There are two documents of the "Ministerio de Sanidad", in collaboration with the "Agència d’Informació, Avaluació i Qualitat en Salut de la Generalitat de Catalunya (AIAQS)" to corroborate that fracture prevention is possible and must be strengthened.



So there is enough proof to think that the significant action to delay the onset of osteoporosis is crucial to reduce femur fractures in older people, but despite this, it has not at all detected a level of awareness prevention among professionals and among the population comparable to what happens with cardiovascular disease or diabetes, to name two examples.

And meanwhile, what do they do in the Kaiser Permanente?
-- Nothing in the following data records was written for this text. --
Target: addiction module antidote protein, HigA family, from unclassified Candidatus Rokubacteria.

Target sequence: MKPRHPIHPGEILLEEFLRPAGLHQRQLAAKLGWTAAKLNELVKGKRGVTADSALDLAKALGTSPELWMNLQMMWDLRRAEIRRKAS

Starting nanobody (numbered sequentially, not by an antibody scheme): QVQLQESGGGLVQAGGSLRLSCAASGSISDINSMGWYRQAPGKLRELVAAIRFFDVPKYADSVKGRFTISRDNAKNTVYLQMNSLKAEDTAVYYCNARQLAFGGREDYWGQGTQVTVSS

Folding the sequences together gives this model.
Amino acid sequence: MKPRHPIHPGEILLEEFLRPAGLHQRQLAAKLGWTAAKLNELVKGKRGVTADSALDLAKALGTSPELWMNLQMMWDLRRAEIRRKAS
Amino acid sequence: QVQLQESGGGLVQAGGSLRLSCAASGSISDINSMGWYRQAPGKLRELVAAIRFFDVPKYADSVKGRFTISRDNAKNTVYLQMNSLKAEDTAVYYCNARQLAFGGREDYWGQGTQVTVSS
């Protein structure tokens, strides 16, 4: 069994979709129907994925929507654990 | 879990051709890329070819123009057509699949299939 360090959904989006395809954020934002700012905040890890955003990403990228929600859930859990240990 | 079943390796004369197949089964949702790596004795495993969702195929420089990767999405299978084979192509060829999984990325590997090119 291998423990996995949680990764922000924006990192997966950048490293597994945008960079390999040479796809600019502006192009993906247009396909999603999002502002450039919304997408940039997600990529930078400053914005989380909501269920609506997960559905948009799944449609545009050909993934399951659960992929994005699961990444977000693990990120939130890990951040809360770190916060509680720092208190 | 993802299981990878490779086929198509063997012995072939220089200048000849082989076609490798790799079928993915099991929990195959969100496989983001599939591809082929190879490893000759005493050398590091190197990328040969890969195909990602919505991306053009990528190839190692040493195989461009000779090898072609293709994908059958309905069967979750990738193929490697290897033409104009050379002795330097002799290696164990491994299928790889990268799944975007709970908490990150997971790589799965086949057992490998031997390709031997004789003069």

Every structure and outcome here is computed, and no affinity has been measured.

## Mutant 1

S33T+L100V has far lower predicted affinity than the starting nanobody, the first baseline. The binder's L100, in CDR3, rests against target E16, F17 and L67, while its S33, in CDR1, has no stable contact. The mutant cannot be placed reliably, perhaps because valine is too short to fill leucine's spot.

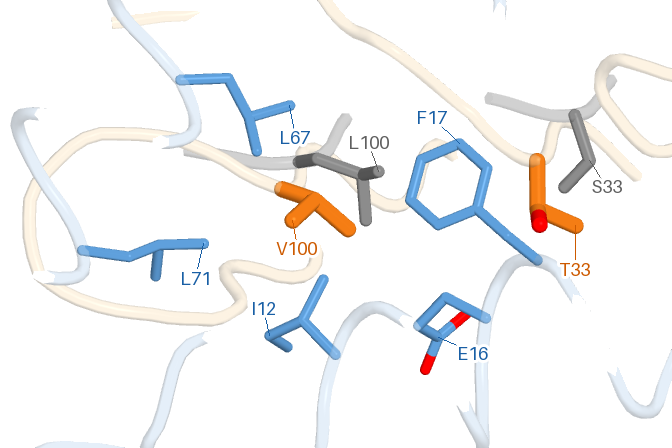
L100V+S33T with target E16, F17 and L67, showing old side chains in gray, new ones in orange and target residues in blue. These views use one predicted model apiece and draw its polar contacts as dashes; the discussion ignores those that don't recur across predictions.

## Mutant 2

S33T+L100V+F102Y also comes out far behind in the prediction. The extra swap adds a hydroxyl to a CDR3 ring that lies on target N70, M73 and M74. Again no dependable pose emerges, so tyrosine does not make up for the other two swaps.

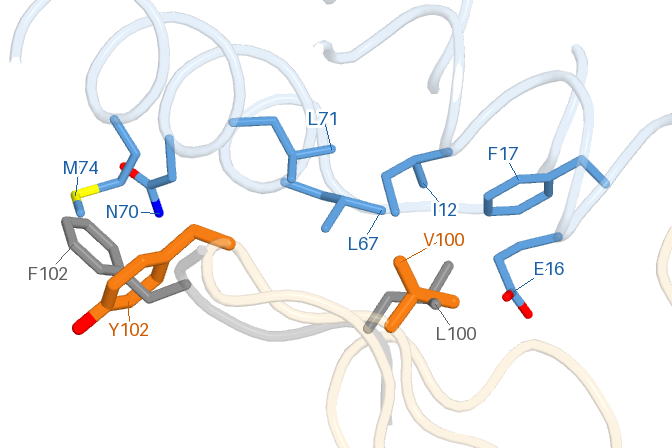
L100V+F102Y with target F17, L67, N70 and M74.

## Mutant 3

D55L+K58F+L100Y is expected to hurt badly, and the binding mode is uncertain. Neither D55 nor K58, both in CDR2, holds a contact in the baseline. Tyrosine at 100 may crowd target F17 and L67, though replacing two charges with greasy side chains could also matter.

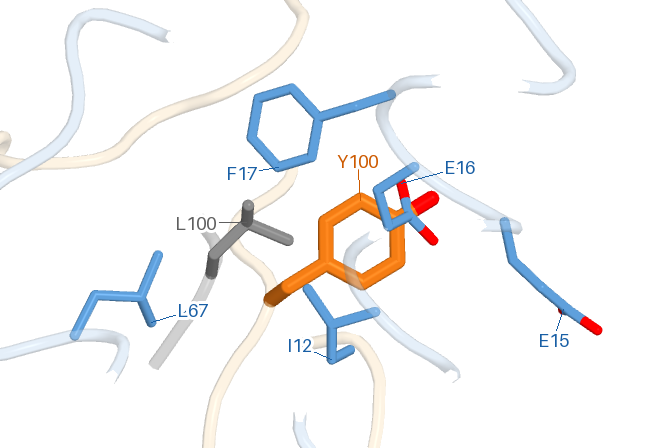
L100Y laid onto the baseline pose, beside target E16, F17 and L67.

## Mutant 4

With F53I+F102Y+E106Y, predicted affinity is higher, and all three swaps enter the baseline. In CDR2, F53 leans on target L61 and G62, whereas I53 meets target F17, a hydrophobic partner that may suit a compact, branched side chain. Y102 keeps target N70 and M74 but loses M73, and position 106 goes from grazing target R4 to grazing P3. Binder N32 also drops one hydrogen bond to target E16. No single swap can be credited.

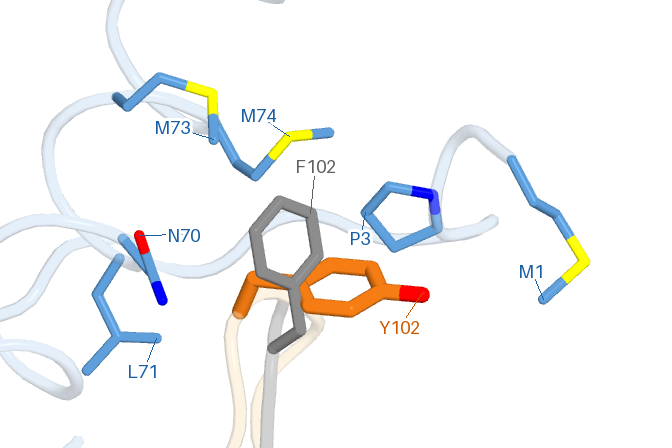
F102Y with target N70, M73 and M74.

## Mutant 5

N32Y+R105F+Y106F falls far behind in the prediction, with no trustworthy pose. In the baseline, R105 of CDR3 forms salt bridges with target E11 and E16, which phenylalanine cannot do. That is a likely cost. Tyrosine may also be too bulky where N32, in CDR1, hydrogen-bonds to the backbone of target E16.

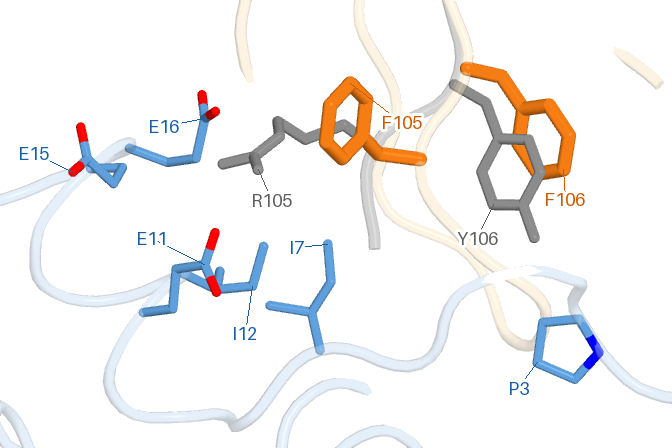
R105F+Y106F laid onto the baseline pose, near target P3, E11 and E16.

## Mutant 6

The American assurance Kaiser Permanente is considered because when they’re certain that a preventive community action will reduce hospitalizations and improve the quality of life of individuals, they pursue it openly. The following article is an exemple of this:


The Area of Kaiser Southern California, which serves 3.1 million insured people, launched in 2002 the "Healthy Bones" program structuring multidisciplinary community intervention teams led by orthopaedists, and these teams set the following objectives:
  • Increase by 50% the densitometry scans among the population at risk of osteoporosis
  • Increase by 50% the anti-osteoporosis treatment in the diagnosed population
  • Improve self-care (diet and exercise) of the population at risk

This program achieved a reduction of femoral fractures of 37.2% (between 2002 and 2006); although the authors claim that they have evidence to believe that it should be easy to achieve 50%.


In summary

The population at risk of osteoporosis suitable for specific preventive measures (diet, exercise and treatment when necessary) should be identified in addition to promoting the policies of falls prevention at community level. This work should be led from primary care with specialist support. Then, if the fracture does occur, the patient should be operated on by specialized teams, always paying attention to achieve the maximum possible clinical stabilisation. That is, the intervention should be well planned, i.e. not hurried and subsequently the rehabilitation and return to the community should be in accordance with the medical requirements of each person’s geriatric complexity.